Letztere sind während des Festivals nur damit beschäftigt, an den 100 Gastronomie-Ständen Stichproben-Futter zu erstehen. Da die Gastronomen nur wissen, dass ihre Ware gestestet wird, nicht aber, wann und vom wem, soll so sicher gestellt werden, dass - wie Hess sagt: - "kein Scheiß an die Leute verkauft wird." Denn, wer auffliegt mit schlechter oder gestreckter Ware, verliert die Lizenz. Das will keiner.
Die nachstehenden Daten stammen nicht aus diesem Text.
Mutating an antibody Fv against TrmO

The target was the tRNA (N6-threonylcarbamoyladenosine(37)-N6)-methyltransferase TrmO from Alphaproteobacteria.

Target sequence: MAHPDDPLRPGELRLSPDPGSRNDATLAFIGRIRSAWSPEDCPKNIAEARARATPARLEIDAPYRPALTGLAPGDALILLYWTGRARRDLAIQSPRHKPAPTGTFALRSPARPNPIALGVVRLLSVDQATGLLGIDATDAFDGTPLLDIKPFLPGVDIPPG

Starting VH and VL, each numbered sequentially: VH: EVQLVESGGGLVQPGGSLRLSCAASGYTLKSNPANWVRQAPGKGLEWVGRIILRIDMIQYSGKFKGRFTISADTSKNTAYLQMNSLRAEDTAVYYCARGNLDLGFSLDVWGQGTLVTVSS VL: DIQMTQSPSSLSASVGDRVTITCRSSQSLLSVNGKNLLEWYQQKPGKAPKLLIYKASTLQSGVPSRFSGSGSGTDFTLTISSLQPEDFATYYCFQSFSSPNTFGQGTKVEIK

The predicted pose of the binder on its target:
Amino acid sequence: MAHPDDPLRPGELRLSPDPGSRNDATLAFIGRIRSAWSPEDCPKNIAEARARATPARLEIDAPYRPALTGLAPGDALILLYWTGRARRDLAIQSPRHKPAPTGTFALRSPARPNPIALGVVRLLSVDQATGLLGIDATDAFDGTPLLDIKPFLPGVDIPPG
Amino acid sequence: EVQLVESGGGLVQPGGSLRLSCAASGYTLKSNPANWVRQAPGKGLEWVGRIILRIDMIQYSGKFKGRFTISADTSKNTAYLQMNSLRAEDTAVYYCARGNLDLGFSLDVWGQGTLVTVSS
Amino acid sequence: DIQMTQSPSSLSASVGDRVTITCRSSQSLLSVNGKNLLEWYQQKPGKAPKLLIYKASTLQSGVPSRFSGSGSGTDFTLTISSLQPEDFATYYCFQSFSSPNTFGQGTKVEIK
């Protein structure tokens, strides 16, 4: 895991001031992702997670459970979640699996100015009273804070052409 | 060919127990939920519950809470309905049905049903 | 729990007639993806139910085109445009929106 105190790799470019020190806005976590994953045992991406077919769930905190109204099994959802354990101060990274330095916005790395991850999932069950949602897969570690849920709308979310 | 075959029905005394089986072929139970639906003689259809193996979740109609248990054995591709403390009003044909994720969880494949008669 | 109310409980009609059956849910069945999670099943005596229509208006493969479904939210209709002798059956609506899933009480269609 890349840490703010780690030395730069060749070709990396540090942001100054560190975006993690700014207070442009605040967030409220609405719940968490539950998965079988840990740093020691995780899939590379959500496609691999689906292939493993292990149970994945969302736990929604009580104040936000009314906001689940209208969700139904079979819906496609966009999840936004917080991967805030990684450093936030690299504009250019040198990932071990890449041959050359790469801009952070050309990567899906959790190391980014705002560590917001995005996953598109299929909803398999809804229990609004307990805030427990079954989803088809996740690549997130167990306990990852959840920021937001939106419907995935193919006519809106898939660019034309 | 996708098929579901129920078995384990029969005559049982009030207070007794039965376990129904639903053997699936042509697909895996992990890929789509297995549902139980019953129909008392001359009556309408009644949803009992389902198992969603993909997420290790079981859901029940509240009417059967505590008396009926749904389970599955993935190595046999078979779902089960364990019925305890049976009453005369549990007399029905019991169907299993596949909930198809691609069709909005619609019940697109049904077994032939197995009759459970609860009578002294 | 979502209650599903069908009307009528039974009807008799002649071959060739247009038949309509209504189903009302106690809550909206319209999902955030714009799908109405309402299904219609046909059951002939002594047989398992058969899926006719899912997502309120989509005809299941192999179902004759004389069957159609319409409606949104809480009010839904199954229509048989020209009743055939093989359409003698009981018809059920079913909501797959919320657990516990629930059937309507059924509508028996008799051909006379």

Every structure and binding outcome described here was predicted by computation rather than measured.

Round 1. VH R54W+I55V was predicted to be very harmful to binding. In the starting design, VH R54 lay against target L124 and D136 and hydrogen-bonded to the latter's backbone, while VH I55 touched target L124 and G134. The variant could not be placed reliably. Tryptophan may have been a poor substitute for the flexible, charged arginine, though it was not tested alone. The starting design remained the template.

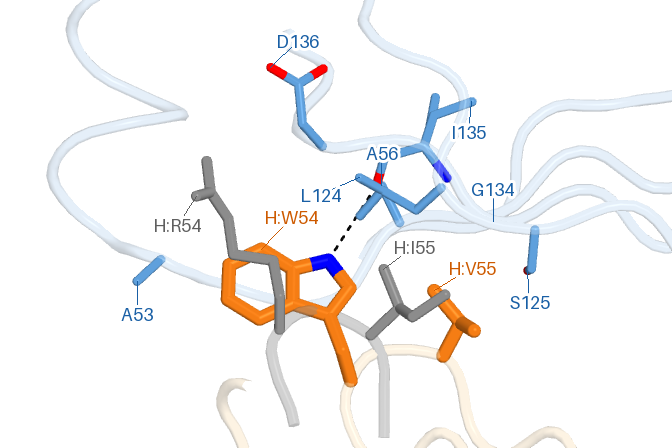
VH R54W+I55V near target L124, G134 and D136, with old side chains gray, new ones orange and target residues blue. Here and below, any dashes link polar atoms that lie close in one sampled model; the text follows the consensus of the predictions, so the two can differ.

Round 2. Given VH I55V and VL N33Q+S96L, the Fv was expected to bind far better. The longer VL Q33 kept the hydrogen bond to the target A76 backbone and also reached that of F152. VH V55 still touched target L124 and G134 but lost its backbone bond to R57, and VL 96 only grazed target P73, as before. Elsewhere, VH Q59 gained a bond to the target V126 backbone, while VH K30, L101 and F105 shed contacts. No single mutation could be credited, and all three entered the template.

Unter Spontanfluchtbedingungen verlassen

"Während des Festivals", so Hess, "muss ich kaum noch etwas handgreiflich tun. Ich kommuniziere und organisiere von meinem Büro aus - immer in der Hoffnung und im Vertrauen, dass ich vorher alles richtig geplant und an alles gedacht habe. Bei mir laufen alle Leitungen zusammen, aber nicht die für Abwasser."

Sieben Tage dauert so der Bühnenaufbau. Der Abbau ist in zweieinhalb Tagen erledigt. "Noch während des letzten Konzerts werden die anderen Bühnen bereits demontiert."

Das Festival endet in der Nacht zum Sonntag. Sonntag morgen um acht ist die gesamte Tontechnik bereits abtransportiert. Sonntag Nachmittag um vier das Licht. Spätestens Mittwochabend steht keine Bühnenstange mehr. "Und dann", so Hess, "reinigen wir die Flure." Damit meint er das Entmüllen der Campgrounds, auf denen die 75.000 genächtigt haben und die anscheinend unter Spontanfluchtbedingungen wieder verlassen wurden: Aus den Wiesen ist - vor allem nach den heftigen Regenfällen während des Festivals - ein schwerer Morast geworden, auf dem verlassene Zelte, Sonnendächer, Habseligkeiten und Müll herrenlos herumliegen.

"Am Ende", sagt Thomas Hess, "dann, wenn alles vorbei ist, wenn wieder Wiese ist hier in Wacken, dann, ja dann geht es einfach nur weiter. Wacken 2012 wartet ja nicht."